27.             I have had an in-depth examination of the processes filed by the parties, their supporting documents, the testimonies of witnesses, documents tendered in buttressing their case and the written submissions of counsel, it is in view of this that I frame the following issues for the determination of this case, viz:

 

Whether or not the Claimant has proven his claims to be entitled to them?

 

On the preliminary issue raised by Claimant counsel in his written submission vide paragraphs that the evidence of DW amounts to hearsay and unreliable as he was not in the welding section when the incident occurred. In response Defence counsel by his reply on point of law posited that the evidence of DW1 is an account of facts made available to him in his official capacity as the Administrative officer of the Defendant and that the facts deposed to are facts obtained from information and documents made available to him in the course of his duties and responsibilities in the Company.
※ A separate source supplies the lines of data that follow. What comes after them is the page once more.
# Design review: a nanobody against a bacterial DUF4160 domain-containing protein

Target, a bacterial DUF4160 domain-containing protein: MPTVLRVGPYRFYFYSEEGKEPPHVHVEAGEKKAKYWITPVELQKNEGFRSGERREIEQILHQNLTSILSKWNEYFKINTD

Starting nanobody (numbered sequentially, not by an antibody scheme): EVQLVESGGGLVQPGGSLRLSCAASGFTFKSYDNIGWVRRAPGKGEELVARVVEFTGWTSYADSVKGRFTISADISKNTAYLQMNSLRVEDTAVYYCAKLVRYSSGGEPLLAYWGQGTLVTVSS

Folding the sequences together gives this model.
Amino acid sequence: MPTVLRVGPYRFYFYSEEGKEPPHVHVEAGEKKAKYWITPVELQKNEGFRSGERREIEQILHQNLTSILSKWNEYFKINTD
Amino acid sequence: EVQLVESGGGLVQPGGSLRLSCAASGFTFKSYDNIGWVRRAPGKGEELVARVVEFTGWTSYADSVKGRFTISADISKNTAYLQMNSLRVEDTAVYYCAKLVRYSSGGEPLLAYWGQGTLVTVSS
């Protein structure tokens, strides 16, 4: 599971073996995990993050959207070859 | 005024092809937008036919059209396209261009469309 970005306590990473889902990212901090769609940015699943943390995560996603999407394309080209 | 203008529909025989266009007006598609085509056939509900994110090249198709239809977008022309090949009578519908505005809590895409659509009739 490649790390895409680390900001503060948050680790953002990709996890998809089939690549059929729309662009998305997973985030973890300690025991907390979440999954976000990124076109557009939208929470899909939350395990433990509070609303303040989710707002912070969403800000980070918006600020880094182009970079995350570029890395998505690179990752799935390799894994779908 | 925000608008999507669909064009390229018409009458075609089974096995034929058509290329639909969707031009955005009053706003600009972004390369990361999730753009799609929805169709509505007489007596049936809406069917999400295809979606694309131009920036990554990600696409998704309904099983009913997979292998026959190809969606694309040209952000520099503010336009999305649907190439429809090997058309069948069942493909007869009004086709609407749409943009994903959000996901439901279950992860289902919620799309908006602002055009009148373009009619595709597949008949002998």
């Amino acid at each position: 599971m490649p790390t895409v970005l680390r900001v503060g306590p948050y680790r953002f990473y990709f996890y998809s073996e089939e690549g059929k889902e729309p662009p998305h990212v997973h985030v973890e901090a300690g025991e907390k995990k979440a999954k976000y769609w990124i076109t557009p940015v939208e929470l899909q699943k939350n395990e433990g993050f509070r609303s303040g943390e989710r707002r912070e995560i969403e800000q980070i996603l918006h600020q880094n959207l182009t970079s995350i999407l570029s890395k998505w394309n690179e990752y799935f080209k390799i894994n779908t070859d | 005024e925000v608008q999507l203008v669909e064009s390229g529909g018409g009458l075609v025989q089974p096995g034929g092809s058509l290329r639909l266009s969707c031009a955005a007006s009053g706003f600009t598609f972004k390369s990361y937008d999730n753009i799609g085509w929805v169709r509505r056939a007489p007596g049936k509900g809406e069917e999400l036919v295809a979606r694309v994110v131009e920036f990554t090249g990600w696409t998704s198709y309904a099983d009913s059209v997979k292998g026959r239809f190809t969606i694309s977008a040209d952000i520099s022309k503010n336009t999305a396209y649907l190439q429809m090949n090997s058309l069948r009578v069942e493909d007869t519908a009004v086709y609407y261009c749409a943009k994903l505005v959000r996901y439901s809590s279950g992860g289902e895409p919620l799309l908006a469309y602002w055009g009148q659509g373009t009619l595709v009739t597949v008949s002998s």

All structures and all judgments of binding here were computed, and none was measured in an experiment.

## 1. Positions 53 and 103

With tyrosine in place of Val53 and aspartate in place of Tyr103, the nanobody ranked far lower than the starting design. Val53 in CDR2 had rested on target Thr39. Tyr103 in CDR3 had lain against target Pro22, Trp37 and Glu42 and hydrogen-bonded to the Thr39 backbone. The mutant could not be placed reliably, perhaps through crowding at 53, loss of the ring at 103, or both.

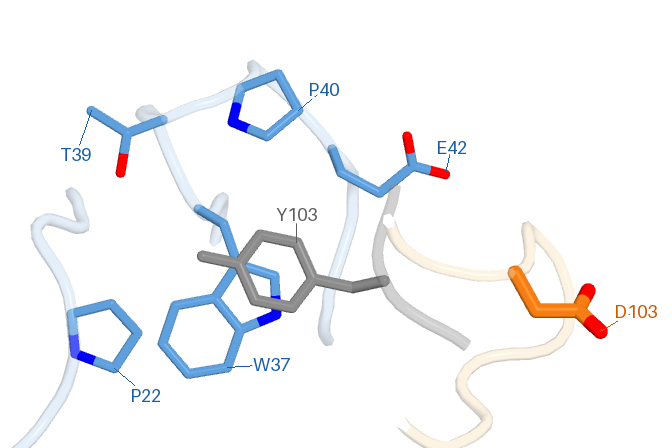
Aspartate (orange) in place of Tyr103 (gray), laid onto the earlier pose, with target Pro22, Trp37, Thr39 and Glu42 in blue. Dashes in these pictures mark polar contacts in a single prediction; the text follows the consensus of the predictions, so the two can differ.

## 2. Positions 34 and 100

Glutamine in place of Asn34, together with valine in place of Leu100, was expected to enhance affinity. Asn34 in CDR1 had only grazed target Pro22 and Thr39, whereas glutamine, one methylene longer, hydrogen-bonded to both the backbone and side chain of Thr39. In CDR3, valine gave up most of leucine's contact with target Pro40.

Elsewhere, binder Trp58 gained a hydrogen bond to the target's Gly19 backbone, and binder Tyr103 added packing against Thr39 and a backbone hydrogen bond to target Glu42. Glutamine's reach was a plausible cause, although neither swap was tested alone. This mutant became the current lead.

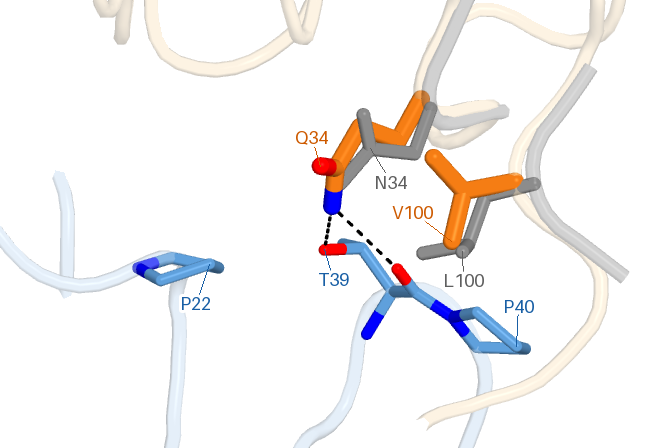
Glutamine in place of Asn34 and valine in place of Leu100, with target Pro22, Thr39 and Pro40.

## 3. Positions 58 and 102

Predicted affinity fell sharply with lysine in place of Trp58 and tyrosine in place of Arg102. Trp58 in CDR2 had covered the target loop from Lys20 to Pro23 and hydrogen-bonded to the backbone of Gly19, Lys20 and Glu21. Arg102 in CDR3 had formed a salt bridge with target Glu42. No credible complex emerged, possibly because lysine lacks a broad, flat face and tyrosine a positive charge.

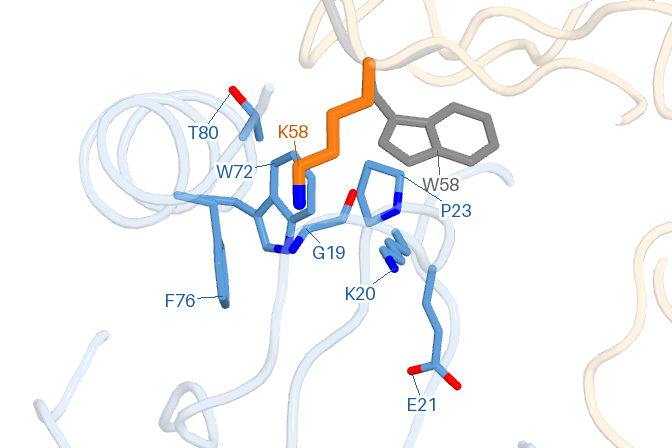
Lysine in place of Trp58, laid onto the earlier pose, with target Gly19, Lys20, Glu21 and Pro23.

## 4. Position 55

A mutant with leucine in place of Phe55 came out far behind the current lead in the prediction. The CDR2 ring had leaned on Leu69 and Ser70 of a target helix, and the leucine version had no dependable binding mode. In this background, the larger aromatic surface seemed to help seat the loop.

He cited Section 39 of the Evidence Act, supra.

 

28.Now, by Section 37 of the Evidence Act supra “Hearsay means a statement (a) oral or written made otherwise than by a witness in a proceeding; or (b) contained or recorded in a book, document or any record whatever, proof of which is not admissible under any provision of this Act, which is tendered in evidence for the purpose of proving the truth of the matter stated in it.

 

The law is also trite that a piece of evidence is not hearsay and therefore admissible when the person making the statement discloses the source of the information and the name of the informant. In the case of ACN v. Nyako [2002] (Pt. 2) NSCQR page 560 at 567, the Supreme Court held that: "Therefore where the deponent has averred to an information not from his personal knowledge or witness account, it is mandatory that he discloses the source of that information…. This is in keeping with legal principles that on the face of it, hearsay evidence is inadmissible and so to be taken seriously such evidence needs it source be put on display including the name of the informant and the circumstances". See the case of Tukur v. Sadiq& Anor [2016] 40318 LPELR CA. From DW1 witness statement on oath dated 31st January, 2018 and by paragraphs 1 and 2 thereof, DW1 deposed thus:

 

“1. I am an Administrative Officer of the Defendant and by virtue of my position. I am conversant of the facts deposed to herein except stated otherwise.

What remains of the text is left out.